BEGIN GIVEN DATA

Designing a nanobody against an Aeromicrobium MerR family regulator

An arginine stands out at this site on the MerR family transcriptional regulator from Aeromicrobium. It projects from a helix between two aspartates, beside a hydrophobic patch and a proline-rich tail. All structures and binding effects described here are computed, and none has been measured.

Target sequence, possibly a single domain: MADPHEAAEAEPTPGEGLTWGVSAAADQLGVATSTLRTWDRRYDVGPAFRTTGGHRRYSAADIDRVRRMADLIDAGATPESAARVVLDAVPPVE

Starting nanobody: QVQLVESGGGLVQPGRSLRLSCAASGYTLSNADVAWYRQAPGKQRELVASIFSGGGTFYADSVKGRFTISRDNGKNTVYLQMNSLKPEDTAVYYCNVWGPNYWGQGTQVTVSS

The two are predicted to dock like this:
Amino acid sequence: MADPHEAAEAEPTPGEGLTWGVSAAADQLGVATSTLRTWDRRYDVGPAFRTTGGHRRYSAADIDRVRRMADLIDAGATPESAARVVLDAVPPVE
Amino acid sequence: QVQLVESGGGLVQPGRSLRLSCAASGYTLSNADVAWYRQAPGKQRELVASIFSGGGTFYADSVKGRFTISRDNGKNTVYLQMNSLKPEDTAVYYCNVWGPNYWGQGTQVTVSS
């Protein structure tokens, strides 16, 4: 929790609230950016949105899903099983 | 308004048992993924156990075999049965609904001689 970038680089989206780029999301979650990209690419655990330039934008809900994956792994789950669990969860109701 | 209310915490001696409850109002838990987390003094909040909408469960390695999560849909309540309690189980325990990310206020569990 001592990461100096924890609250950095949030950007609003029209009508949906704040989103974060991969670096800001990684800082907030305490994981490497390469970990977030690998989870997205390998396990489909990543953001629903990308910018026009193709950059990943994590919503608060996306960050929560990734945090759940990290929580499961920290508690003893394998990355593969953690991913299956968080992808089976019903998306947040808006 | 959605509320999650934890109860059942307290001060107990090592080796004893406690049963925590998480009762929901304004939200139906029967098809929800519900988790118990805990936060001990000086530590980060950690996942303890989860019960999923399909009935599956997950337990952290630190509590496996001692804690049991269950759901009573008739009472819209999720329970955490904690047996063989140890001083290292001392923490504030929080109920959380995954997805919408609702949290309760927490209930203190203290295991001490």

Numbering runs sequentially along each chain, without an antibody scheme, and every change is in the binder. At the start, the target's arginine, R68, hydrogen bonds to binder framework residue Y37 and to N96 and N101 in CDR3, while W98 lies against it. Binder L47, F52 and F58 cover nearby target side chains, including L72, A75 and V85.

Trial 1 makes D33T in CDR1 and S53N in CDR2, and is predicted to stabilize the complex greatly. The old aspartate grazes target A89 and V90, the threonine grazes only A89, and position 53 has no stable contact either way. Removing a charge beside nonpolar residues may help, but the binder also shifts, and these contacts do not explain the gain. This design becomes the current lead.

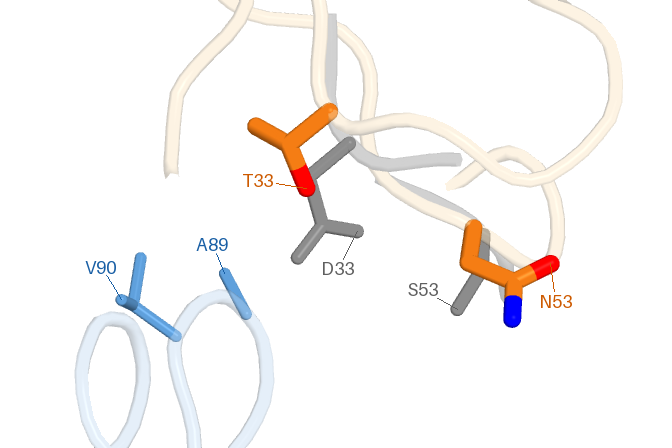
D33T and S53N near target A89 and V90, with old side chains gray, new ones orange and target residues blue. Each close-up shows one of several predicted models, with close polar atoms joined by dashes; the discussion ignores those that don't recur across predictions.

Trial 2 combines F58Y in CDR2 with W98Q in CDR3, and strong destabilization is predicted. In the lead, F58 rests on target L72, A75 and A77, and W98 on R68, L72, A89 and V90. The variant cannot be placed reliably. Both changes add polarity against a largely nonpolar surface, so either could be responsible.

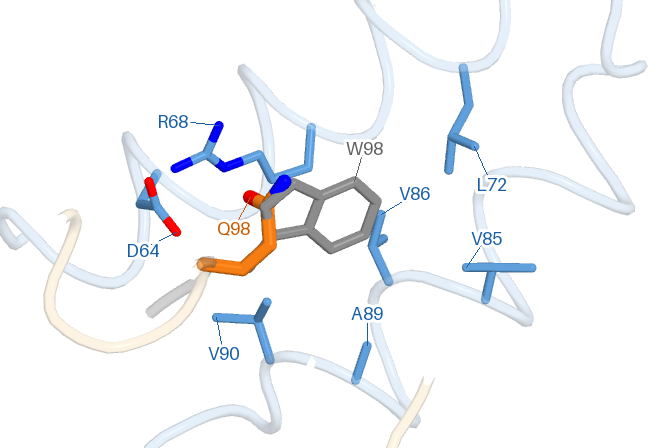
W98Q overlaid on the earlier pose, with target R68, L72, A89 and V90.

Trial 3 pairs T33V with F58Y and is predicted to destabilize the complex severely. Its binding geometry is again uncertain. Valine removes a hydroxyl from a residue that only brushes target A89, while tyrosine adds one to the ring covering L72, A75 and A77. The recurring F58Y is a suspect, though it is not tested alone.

END GIVEN DATA

WHAT TO DO: For each entry, copy the text exactly and leave out any image it carries.

ANSWER TO THIS EXERCISE:
Designing a nanobody against an Aeromicrobium MerR family regulator

An arginine stands out at this site on the MerR family transcriptional regulator from Aeromicrobium. It projects from a helix between two aspartates, beside a hydrophobic patch and a proline-rich tail. All structures and binding effects described here are computed, and none has been measured.

Target sequence, possibly a single domain: MADPHEAAEAEPTPGEGLTWGVSAAADQLGVATSTLRTWDRRYDVGPAFRTTGGHRRYSAADIDRVRRMADLIDAGATPESAARVVLDAVPPVE

Starting nanobody: QVQLVESGGGLVQPGRSLRLSCAASGYTLSNADVAWYRQAPGKQRELVASIFSGGGTFYADSVKGRFTISRDNGKNTVYLQMNSLKPEDTAVYYCNVWGPNYWGQGTQVTVSS

The two are predicted to dock like this:
Amino acid sequence: MADPHEAAEAEPTPGEGLTWGVSAAADQLGVATSTLRTWDRRYDVGPAFRTTGGHRRYSAADIDRVRRMADLIDAGATPESAARVVLDAVPPVE
Amino acid sequence: QVQLVESGGGLVQPGRSLRLSCAASGYTLSNADVAWYRQAPGKQRELVASIFSGGGTFYADSVKGRFTISRDNGKNTVYLQMNSLKPEDTAVYYCNVWGPNYWGQGTQVTVSS
């Protein structure tokens, strides 16, 4: 929790609230950016949105899903099983 | 308004048992993924156990075999049965609904001689 970038680089989206780029999301979650990209690419655990330039934008809900994956792994789950669990969860109701 | 209310915490001696409850109002838990987390003094909040909408469960390695999560849909309540309690189980325990990310206020569990 001592990461100096924890609250950095949030950007609003029209009508949906704040989103974060991969670096800001990684800082907030305490994981490497390469970990977030690998989870997205390998396990489909990543953001629903990308910018026009193709950059990943994590919503608060996306960050929560990734945090759940990290929580499961920290508690003893394998990355593969953690991913299956968080992808089976019903998306947040808006 | 959605509320999650934890109860059942307290001060107990090592080796004893406690049963925590998480009762929901304004939200139906029967098809929800519900988790118990805990936060001990000086530590980060950690996942303890989860019960999923399909009935599956997950337990952290630190509590496996001692804690049991269950759901009573008739009472819209999720329970955490904690047996063989140890001083290292001392923490504030929080109920959380995954997805919408609702949290309760927490209930203190203290295991001490």

Numbering runs sequentially along each chain, without an antibody scheme, and every change is in the binder. At the start, the target's arginine, R68, hydrogen bonds to binder framework residue Y37 and to N96 and N101 in CDR3, while W98 lies against it. Binder L47, F52 and F58 cover nearby target side chains, including L72, A75 and V85.

Trial 1 makes D33T in CDR1 and S53N in CDR2, and is predicted to stabilize the complex greatly. The old aspartate grazes target A89 and V90, the threonine grazes only A89, and position 53 has no stable contact either way. Removing a charge beside nonpolar residues may help, but the binder also shifts, and these contacts do not explain the gain. This design becomes the current lead.

D33T and S53N near target A89 and V90, with old side chains gray, new ones orange and target residues blue. Each close-up shows one of several predicted models, with close polar atoms joined by dashes; the discussion ignores those that don't recur across predictions.

Trial 2 combines F58Y in CDR2 with W98Q in CDR3, and strong destabilization is predicted. In the lead, F58 rests on target L72, A75 and A77, and W98 on R68, L72, A89 and V90. The variant cannot be placed reliably. Both changes add polarity against a largely nonpolar surface, so either could be responsible.

W98Q overlaid on the earlier pose, with target R68, L72, A89 and V90.

Trial 3 pairs T33V with F58Y and is predicted to destabilize the complex severely. Its binding geometry is again uncertain. Valine removes a hydroxyl from a residue that only brushes target A89, while tyrosine adds one to the ring covering L72, A75 and A77. The recurring F58Y is a suspect, though it is not tested alone.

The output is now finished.